• _AIM OF THE TASK_: Below are the records; locate each line with the word "from" and copy it.

• _SUPPLIED RECORDS_:
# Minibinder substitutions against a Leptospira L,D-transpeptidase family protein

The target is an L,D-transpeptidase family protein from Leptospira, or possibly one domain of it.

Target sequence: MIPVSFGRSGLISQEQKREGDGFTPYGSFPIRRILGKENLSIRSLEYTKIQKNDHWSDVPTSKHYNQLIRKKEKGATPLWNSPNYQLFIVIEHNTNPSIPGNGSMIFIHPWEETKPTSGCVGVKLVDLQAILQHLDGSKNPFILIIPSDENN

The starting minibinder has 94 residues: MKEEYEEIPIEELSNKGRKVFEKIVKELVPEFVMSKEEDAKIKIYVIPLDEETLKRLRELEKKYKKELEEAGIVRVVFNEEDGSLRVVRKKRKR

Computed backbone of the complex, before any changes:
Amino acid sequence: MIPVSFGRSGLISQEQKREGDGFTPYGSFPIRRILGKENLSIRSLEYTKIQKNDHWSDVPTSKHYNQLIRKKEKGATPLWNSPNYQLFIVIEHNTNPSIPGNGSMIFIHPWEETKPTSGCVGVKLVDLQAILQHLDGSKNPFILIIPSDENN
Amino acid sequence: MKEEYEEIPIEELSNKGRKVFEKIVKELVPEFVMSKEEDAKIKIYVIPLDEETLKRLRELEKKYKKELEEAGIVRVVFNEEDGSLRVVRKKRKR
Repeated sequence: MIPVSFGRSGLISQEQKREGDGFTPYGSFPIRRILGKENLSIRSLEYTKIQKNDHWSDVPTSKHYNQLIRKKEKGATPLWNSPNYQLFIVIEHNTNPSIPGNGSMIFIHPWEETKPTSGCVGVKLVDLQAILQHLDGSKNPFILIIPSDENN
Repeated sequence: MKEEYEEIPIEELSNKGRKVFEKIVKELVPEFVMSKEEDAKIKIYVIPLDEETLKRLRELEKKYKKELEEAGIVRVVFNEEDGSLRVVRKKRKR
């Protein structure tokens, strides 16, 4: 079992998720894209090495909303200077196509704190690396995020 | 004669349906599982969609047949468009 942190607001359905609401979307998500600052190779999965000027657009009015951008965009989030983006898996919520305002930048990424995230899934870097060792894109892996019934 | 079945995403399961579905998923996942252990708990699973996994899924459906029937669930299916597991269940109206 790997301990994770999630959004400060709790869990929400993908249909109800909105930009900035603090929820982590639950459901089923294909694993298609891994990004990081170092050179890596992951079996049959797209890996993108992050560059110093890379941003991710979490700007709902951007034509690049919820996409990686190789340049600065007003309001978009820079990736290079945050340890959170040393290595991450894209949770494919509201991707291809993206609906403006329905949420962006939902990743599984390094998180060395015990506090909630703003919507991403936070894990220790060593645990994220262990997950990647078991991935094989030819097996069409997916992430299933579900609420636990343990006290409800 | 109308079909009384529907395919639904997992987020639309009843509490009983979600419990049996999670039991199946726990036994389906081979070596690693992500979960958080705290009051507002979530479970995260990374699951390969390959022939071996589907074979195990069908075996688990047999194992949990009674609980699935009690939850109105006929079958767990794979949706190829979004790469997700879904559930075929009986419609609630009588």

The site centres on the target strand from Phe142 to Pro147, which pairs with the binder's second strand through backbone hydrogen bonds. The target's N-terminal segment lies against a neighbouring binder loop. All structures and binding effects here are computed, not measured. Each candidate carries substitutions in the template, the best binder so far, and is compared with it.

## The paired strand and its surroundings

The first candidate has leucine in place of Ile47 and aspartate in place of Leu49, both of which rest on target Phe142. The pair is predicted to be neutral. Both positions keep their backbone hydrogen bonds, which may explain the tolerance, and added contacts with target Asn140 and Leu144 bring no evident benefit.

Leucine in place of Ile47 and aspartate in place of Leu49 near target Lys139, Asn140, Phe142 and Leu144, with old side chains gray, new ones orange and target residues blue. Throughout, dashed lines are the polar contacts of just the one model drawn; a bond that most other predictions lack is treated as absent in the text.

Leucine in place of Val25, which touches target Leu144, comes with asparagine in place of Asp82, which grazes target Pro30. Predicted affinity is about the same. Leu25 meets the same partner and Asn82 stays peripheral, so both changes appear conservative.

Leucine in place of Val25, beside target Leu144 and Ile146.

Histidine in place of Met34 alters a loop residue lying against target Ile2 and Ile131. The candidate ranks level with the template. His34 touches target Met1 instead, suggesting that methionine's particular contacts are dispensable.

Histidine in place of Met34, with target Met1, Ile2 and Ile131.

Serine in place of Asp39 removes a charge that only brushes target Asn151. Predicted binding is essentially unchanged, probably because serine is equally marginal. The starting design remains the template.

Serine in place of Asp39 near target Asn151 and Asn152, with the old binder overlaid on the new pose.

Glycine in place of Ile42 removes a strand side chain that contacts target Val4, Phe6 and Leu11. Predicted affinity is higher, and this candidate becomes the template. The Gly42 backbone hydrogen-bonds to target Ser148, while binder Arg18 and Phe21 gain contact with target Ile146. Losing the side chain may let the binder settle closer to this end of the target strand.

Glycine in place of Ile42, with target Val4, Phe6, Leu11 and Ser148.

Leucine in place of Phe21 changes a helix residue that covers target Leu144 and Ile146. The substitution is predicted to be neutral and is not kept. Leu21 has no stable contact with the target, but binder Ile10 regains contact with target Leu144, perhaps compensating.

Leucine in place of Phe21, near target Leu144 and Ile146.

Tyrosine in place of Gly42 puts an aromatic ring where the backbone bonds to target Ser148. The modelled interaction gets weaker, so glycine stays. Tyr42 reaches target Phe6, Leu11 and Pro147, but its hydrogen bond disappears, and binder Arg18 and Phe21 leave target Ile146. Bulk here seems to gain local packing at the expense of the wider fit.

• _EXPECTED OUTPUT_:
The target is an L,D-transpeptidase family protein from Leptospira, or possibly one domain of it.
The site centres on the target strand from Phe142 to Pro147, which pairs with the binder's second strand through backbone hydrogen bonds. The target's N-terminal segment lies against a neighbouring binder loop. All structures and binding effects here are computed, not measured. Each candidate carries substitutions in the template, the best binder so far, and is compared with it.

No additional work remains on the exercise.